Driving ACV, cross-sell, and simplicity for a risk management platform

How understanding willingness-to-pay, simplifying price metrics, and a new revenue model led to a $20M ARR impact.

The Client

Client is a leader in risk management software with $200M ARR. Their platform supports and connects professionals across audit, risk, ESG, and IT. They primarily serve enterprises with $1B+ in revenue.

The Context

In recent years, the company has undergone two strategic changes.

First, their portfolio expanded from 2 to 7 modules, enabling them to offer a connected platform rather than individual point solutions. With that evolution, their ability to provide a connected platform across risk professionals has become their core value proposition and differentiator in the market. Modules were priced on both the number of users and usage metrics. Each module was packaged using a “good, better, best” tier system.

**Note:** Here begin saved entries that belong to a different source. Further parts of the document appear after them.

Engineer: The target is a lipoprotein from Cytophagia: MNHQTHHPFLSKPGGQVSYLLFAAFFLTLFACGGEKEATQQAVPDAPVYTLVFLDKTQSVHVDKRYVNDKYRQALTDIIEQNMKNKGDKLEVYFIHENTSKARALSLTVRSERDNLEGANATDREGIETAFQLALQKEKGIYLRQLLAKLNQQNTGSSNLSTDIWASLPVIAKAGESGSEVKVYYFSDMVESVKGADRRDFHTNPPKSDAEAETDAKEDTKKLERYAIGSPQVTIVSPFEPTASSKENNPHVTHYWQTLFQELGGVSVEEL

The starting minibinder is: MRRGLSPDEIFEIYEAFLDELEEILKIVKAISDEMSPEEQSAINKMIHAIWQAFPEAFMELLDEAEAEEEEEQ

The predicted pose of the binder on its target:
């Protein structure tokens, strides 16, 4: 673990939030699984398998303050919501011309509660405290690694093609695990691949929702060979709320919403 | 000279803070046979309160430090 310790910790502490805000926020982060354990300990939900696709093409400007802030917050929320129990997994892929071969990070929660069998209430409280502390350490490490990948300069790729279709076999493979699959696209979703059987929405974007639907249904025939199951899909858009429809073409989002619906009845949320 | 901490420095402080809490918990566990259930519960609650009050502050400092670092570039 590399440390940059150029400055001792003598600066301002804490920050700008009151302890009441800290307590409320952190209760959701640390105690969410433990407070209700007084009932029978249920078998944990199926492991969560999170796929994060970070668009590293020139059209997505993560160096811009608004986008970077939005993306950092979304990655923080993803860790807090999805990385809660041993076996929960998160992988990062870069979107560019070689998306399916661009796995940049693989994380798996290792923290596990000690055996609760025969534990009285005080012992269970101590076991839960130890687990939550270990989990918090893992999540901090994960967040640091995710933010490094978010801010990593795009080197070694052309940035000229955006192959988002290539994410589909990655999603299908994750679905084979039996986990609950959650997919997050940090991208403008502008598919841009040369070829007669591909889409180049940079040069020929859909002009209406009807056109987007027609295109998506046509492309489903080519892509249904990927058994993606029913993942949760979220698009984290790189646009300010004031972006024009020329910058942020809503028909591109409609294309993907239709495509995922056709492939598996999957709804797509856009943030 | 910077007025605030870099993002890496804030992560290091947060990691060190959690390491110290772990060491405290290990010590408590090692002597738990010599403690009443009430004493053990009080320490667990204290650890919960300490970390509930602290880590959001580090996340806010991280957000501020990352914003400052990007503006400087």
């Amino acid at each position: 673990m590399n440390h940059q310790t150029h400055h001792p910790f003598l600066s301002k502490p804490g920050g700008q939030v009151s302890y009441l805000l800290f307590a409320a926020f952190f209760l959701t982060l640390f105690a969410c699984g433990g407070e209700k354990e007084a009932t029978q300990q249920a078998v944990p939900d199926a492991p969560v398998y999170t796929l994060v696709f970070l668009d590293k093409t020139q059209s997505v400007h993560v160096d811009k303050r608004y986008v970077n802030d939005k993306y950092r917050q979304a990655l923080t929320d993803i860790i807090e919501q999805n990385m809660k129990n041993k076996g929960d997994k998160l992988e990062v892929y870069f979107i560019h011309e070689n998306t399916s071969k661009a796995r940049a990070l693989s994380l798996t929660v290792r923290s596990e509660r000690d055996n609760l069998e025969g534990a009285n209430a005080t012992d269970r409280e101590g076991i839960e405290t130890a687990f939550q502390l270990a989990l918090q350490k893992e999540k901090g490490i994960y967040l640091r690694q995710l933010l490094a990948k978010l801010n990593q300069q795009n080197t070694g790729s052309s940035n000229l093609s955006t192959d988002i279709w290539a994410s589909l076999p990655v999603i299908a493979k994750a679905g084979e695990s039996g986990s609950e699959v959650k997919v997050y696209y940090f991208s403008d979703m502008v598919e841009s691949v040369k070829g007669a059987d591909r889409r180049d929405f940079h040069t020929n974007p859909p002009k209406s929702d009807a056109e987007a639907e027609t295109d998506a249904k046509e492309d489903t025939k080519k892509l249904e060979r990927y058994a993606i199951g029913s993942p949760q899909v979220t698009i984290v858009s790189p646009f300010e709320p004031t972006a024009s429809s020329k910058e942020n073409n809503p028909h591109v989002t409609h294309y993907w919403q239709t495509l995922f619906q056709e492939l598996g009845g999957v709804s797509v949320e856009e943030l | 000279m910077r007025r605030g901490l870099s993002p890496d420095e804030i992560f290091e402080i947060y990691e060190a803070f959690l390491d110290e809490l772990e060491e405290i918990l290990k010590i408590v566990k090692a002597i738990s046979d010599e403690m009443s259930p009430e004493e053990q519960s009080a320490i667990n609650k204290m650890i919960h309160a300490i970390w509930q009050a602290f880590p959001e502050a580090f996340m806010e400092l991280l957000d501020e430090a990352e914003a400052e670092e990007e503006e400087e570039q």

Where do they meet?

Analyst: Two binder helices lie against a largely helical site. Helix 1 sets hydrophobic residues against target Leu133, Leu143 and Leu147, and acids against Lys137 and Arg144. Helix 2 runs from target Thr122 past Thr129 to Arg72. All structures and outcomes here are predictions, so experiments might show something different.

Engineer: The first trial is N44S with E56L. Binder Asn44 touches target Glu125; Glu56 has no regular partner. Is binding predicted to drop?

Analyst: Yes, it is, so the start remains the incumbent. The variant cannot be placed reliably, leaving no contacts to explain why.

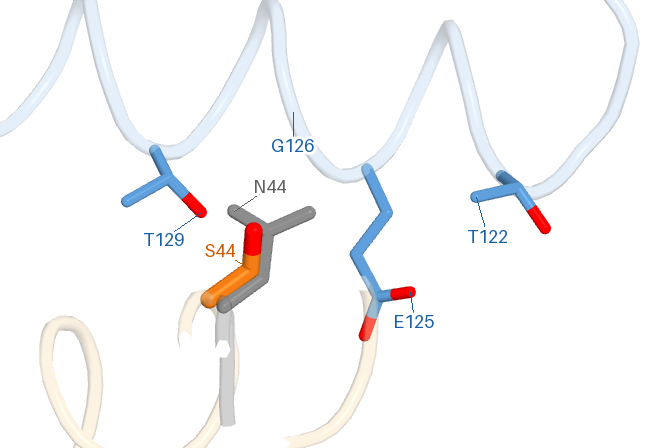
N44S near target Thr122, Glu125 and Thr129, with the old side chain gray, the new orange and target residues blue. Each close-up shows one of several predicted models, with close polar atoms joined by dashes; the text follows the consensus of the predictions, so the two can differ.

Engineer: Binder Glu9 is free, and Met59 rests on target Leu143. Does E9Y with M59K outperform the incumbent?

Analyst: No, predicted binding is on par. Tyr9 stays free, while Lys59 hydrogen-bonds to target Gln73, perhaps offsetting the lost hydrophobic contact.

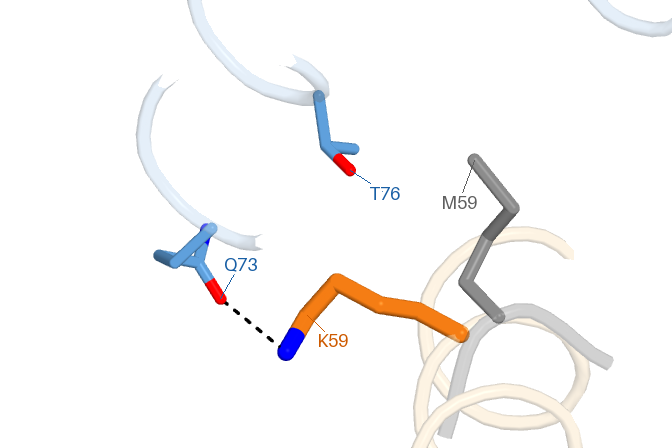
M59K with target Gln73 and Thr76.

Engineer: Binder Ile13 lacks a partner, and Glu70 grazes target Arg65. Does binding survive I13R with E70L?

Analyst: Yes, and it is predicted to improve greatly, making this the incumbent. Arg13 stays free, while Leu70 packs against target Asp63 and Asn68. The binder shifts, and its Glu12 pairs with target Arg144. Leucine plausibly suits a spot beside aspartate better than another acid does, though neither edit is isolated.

Second, they’ve begun expanding their customer base to commercial customers with less than $1B in revenue, who have different needs and a lower willingness-to-pay.

Given this, the client wanted to re-evaluate their pricing strategy to achieve three macro-objectives:

  • Drive cross-sell with a fully connected risk platform - Due to the number of price metrics used across the portfolio, pricing multiple products in a single deal became complex and confusing for customers.
  • Align price to value – The client’s current price metrics had low to moderate correlation to willingness-to-pay. As a result, prices were often too high for their new commercial customers yet too low for their largest enterprise customers.
  • Increase upsell at renewal – Each module had a “good, better, best” tier. Each tier was positioned and priced to target a specific customer segment. The “good” tier was for mid-sized customers. The “best” tier was for enterprises. As a result, only the largest customers could afford the higher tiers, and upgrades were limited.

The Monevation

Standardized active users as the primary price metric across modules and developed persona-oriented bundles to reduce friction and enable cross-sell

  • Market research showed that over 85% of customers consider active users to be both acceptable and predictable across modules. Adopting core users across modules removed friction in multi-product deals
  • Most usage metrics were removed from pricing, further reducing friction during multi-module deals.
  • With friction reduced, bundles were created based on buyer persona to drive cross-selling and average contract value (e.g. an InfoSec bundle of 3 modules)

Established a fixed + variable revenue model to balance minimum/predictable spend with upsell potential

  • Fixed fees were calibrated to reflect 70% of a typical customer’s total price and establish a meaningful minimum spend.
  • Variable fees, measured by the number of users, were calibrated to reflect 30% of a typical customer’s total price, allowing for the opportunity to upsell users over time.

Developed four price books segmented by customer size to align price to value and customer willingness-to-pay.

  • Internal data analysis, customer interviews, and pricing survey techniques revealed 1) willingness-to-pay increased 3x as customer size increased from $1B to >$20B, 2) large enterprises were underpriced, and 3) small commercial customers were overpriced.
  • Segment-specific price books aligned price levels to willingness-to-pay, making prices attainable for commercial customers and increasing average contract value for large enterprises.
  • Price levels for “better” and “best” tiers became affordable for commercial and mid-size customers, making them more accessible and improving upsell rates at renewal.